Rafael Puente

Personal information
- Full name: Rafael Puente Suárez
- Date of birth: 5 February 1950 (age 76)
- Place of birth: Mexico City, Mexico
- Height: 1.75 m (5 ft 9 in)
- Position: Goalkeeper

Senior career*
- Years: Team / Apps / (Gls)
- 1968–1974: Atlante
- 1974–1977: América

International career
- 1971–1974: Mexico / 21 / (0)

Managerial career
- 1989–1990: Atlante
- 1996: Pachuca
- 2000: Tecos

= Rafael Puente =

Mexican footballer and manager (born 1950)

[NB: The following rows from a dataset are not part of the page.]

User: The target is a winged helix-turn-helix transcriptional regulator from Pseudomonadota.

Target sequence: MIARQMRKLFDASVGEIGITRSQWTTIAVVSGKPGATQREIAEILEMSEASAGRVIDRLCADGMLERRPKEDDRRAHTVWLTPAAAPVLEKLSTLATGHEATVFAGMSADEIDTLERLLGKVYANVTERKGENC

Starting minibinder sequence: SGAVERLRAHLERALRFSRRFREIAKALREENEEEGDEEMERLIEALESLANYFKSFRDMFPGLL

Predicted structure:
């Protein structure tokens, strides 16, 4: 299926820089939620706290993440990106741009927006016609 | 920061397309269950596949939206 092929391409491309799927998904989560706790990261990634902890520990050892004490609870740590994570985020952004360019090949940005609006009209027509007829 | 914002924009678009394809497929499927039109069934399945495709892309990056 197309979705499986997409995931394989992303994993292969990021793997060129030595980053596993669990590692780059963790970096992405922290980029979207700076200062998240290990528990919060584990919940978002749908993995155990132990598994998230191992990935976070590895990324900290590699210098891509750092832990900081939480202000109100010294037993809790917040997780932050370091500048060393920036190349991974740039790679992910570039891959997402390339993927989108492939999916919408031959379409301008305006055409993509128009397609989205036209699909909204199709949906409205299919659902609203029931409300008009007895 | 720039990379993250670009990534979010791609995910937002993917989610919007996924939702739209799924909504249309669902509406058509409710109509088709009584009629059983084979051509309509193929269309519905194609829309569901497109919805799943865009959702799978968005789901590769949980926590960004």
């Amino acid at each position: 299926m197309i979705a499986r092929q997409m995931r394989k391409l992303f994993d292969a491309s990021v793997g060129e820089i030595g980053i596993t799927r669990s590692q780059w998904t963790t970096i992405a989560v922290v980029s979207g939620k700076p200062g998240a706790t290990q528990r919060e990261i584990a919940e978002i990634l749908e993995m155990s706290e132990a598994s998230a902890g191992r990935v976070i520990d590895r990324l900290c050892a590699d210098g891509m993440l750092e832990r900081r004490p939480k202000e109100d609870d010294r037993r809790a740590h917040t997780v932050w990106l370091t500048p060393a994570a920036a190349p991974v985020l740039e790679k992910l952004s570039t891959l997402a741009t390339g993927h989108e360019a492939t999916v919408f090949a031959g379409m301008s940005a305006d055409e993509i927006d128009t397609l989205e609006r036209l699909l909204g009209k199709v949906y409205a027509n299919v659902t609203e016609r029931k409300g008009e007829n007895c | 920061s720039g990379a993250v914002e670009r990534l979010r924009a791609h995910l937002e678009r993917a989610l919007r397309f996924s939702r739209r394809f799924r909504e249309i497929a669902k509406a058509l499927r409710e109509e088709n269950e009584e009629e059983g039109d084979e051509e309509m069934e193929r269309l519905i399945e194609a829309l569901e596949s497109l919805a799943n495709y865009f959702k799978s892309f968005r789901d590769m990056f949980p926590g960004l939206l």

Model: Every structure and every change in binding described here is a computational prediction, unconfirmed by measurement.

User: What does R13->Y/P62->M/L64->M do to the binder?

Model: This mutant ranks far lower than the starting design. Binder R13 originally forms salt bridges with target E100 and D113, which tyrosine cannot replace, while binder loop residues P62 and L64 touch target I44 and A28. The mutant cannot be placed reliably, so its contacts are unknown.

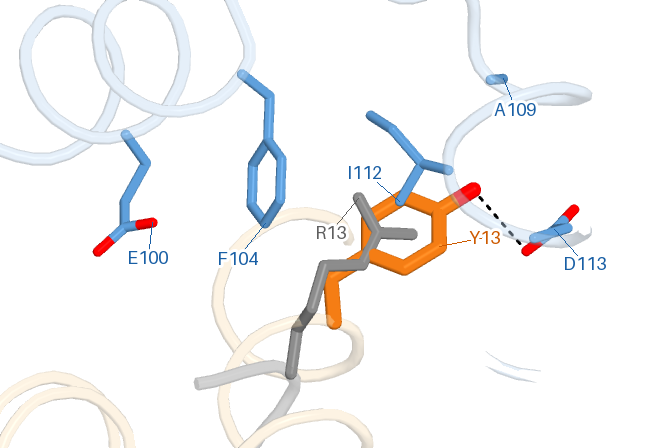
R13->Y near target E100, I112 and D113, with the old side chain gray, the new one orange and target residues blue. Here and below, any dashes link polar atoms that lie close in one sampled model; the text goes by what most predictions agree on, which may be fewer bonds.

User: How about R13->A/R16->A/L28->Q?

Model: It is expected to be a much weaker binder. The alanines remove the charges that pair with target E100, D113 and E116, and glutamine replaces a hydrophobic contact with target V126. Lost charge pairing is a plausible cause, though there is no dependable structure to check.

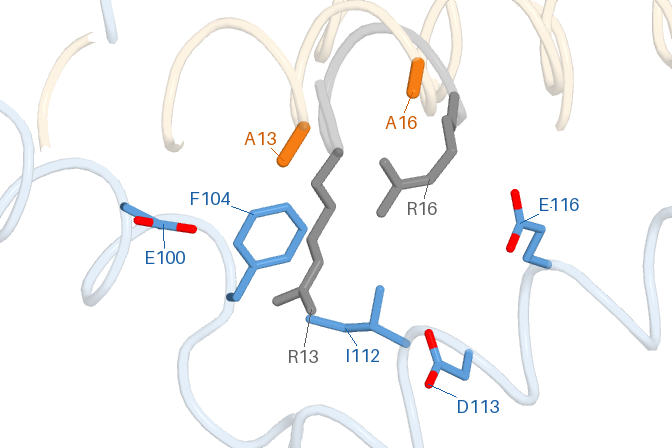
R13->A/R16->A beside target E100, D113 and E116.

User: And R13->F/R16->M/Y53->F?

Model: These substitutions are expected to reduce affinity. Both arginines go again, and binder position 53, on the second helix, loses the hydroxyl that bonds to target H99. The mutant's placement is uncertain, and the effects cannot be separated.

Rafael Puente Suárez (born 5 February 1950) is a Mexican former professional footballer and manager. He currently works as an analyst for ESPN Deportes and ESPN Mexico.

==Career==
Born in Mexico City, Puente began playing football with Mexican Primera División side Atlante F.C. He also played for Club América but was forced to retire following a knee injury.

After he retired from playing, Puente became a football coach. He managed Atlante, C.F. Pachuca and Tecos.

==Personal==
Puente's son, Rafael Puente Jr., was also a professional football player and was manager of Lobos BUAP. Puente Jr. also worked as a commentator alongside his father for ESPN before leaving to coach Lobos BUAP.